The Holocaust is a special term used to mention the genocide of some six million Jews in Europe during World War II. The Holocaust was basically a systematic state-backed effort by Nazi Germany to exterminate some particular communities, mostly Jews.

However, there is another scholarly opinion that shows some broader aspect of the term Holocaust. According to this view, the Holocaust also refers to the execution of millions of people other than Jews, such as the Roma, Soviet prisoners of war, Soviet civilians and people with disabilities, ethnic Poles, Jehovah’s Witnesses, homosexuals and other religious and political people. opponents If we add all these victims, the number will increase from eleven to seventeen million people.

Execution Strategies

The execution of the Holocaust was not carried out in a single phase. So many different phases were carried out for its execution. In order to purge civil society of Jews prior to World War II, the Nazi government had passed legislation. In many areas, concentration camps were created where detainees were subjected to unbearable canvases and inhumane biological experiments.

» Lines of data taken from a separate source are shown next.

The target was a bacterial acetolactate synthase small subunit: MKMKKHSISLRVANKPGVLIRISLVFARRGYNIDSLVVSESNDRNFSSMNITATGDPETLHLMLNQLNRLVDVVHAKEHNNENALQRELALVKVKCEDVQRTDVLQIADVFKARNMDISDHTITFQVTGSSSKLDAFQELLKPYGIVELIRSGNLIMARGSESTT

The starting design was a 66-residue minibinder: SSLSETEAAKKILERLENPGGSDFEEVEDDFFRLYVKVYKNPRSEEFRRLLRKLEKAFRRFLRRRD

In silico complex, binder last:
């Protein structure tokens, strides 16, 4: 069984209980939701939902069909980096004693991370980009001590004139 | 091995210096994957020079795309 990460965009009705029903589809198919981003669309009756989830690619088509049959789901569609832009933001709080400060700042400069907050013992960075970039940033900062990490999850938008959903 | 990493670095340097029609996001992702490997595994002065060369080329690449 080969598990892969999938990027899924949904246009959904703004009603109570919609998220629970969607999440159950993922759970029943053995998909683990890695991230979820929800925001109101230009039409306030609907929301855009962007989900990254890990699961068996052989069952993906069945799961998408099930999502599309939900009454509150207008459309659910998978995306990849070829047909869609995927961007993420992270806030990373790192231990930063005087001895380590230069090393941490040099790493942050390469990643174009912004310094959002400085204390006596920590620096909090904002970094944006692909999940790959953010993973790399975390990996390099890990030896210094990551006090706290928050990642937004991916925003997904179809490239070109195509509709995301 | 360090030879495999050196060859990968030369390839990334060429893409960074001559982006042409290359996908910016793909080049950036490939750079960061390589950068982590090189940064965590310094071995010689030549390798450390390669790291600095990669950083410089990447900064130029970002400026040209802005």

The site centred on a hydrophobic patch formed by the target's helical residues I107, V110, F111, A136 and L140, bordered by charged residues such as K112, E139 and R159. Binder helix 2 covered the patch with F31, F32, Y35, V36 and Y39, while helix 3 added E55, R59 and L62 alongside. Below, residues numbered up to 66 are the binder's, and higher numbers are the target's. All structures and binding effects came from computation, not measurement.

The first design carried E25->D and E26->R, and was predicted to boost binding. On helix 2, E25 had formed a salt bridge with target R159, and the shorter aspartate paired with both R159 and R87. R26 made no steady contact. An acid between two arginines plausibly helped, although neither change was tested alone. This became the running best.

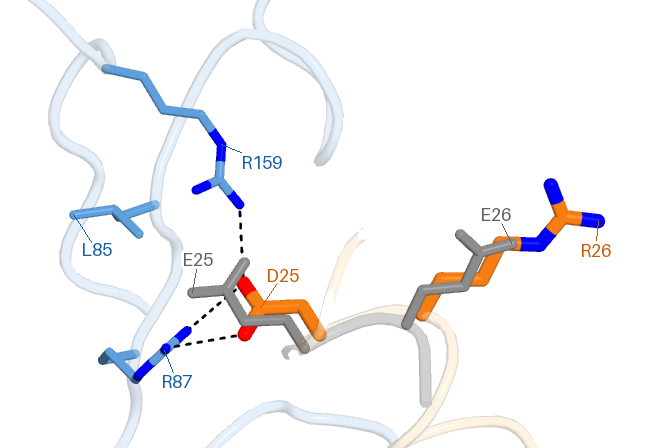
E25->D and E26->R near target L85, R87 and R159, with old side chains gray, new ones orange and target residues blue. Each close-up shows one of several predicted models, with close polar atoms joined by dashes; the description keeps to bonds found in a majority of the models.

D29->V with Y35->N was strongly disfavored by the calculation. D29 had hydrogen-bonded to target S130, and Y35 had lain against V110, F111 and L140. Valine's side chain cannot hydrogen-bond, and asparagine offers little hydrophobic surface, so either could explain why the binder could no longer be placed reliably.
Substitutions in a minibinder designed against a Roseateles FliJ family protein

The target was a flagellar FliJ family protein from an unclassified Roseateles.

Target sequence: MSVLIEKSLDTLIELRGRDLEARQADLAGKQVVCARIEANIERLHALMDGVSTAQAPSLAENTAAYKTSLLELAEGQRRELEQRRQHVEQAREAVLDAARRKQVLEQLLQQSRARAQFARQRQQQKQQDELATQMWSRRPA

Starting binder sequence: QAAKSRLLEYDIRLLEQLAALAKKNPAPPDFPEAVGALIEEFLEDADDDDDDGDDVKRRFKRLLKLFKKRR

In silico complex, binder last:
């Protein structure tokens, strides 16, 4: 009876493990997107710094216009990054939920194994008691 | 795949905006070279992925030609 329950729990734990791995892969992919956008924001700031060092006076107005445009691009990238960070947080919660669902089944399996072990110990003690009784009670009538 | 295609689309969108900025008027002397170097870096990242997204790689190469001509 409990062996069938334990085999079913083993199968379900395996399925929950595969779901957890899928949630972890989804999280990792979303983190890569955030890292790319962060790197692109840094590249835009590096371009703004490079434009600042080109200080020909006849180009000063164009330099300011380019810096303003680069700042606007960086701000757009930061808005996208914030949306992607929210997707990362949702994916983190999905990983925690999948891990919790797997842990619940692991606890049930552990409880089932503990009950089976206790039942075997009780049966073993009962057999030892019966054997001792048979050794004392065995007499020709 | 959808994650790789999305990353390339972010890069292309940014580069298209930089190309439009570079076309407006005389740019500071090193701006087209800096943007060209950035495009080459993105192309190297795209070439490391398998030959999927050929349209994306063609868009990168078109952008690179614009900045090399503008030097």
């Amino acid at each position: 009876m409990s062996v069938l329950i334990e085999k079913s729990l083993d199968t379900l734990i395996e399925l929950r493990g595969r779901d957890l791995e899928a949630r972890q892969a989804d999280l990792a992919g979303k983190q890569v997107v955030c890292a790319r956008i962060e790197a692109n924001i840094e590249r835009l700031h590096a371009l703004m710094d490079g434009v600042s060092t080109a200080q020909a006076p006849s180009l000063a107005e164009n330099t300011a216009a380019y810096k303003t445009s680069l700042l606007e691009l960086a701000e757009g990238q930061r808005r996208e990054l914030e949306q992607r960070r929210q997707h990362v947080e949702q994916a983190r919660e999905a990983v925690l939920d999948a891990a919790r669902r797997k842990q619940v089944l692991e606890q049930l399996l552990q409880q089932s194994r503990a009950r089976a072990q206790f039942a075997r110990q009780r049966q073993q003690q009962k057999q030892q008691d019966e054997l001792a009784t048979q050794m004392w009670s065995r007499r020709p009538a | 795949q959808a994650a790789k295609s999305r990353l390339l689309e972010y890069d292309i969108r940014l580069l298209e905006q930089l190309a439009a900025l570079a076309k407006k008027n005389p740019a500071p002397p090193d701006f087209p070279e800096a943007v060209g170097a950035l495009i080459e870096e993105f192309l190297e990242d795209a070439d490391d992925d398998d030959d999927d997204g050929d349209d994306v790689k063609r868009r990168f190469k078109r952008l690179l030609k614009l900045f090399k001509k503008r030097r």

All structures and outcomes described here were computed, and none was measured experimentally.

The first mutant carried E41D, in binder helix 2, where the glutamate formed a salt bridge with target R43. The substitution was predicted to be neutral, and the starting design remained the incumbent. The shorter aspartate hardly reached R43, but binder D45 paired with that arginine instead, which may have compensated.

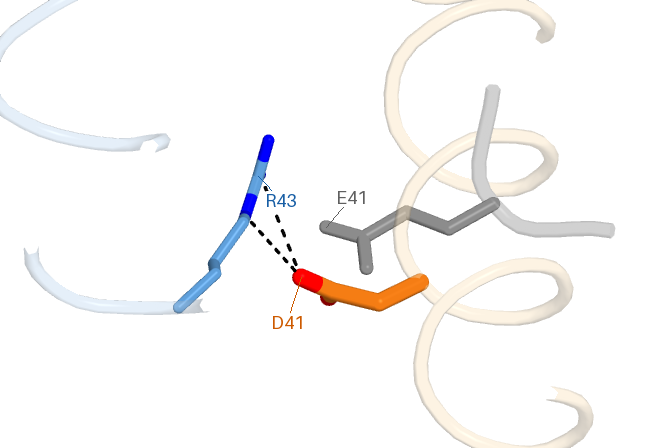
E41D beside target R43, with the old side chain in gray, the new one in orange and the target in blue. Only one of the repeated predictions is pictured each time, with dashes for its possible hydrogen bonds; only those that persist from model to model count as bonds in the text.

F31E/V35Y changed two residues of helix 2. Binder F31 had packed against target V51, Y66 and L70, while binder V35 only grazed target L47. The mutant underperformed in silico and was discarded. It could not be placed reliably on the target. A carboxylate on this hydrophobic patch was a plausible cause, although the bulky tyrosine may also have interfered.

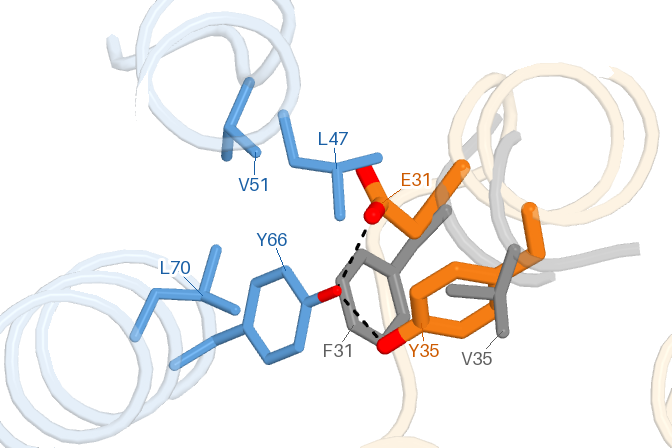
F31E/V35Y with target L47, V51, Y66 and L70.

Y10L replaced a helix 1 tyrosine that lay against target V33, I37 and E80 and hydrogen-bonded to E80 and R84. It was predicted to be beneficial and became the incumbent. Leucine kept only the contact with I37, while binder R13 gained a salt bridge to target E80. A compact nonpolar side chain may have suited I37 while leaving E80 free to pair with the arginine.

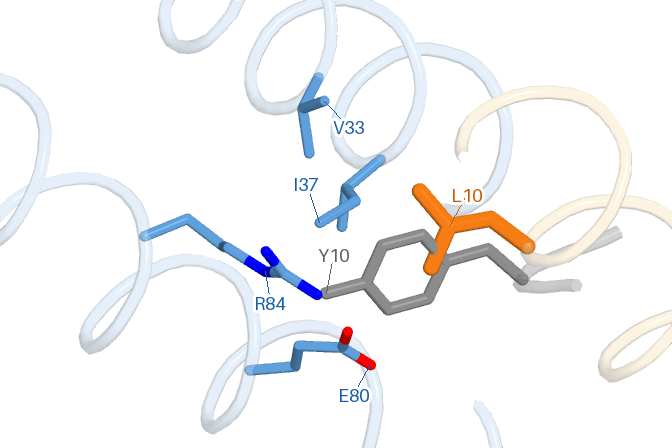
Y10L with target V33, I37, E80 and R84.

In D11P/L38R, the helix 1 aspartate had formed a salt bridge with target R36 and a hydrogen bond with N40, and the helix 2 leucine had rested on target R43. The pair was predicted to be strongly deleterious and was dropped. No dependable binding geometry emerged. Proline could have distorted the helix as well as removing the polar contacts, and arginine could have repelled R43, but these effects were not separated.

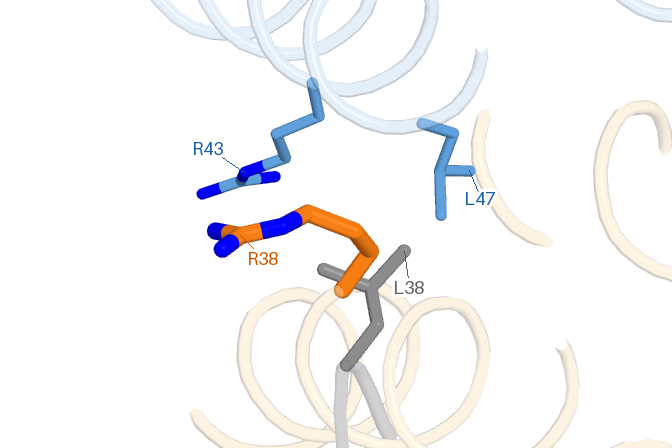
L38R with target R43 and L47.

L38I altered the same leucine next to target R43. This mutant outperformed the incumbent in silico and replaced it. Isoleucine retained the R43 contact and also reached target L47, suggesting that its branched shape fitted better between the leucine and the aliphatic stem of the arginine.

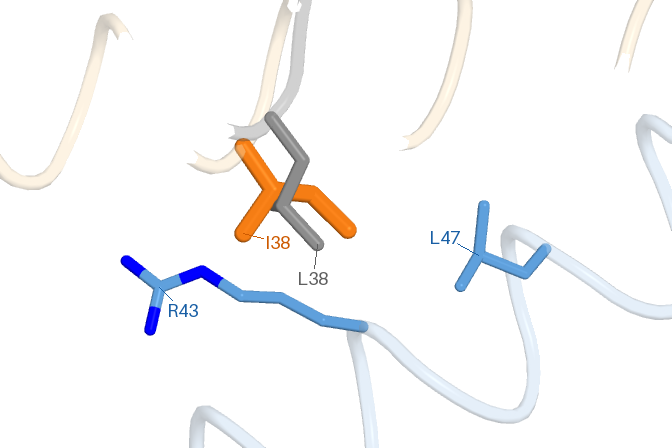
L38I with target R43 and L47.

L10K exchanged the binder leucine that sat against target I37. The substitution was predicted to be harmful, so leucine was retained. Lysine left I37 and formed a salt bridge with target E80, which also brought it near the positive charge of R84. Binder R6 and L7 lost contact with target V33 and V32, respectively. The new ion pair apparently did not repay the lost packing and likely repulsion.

There were some specialized units assigned to this task to kill Jews and political opponents by firing squads in newly conquered Eastern Europe. Roma and Jews were usually kept in isolated overcrowding before being taken to concentration camps. The one who survived the trip was put in the gas chambers for his extermination.

The seizure of territory and resources are other vital features of genocide.

Towards the explanation of the WHY of the Holocaust

It is believed that the main motivation behind the execution of the Holocaust was completely ideological, that is, an imaginary world imagined by the Nazis, where the Jews are supposed to have ended an international conspiracy to dominate the world’s resources in total conflict with an Aryan (Nazi ) assignment.

Each member of Nazi Germany was a unique participant in the logistics of the mass slaughter. One scholar quite aptly titles the atrocities carried out in the Holocaust by Nazi Germany as “a genocidal state.”

Saul Friedlander explained that not a single religious community, social group, academic institution, or professional association in Germany that spread across Europe showed any sign of sympathy for the Jews. He further explains that there were few Christian churches that can defend members of Jewish converts to Christianity to some extent.

According to Friedlander, the Holocaust event itself was idiosyncratic in nature, unlike the norms prevailing in modern society, unconcerned anti-Semitic practices suffered for the first time in history without any solid resistance such as industry, churches, concerns. business, or any other anthropological group.

Never before has it been seen that the few leaders decide the fate of a certain human community together with its former members, children and women. The Holocaust itself was a unique event in which a particular group or community was executed from the surface of the earth simply with the plea: “Kill them, they are the salt of the earth!”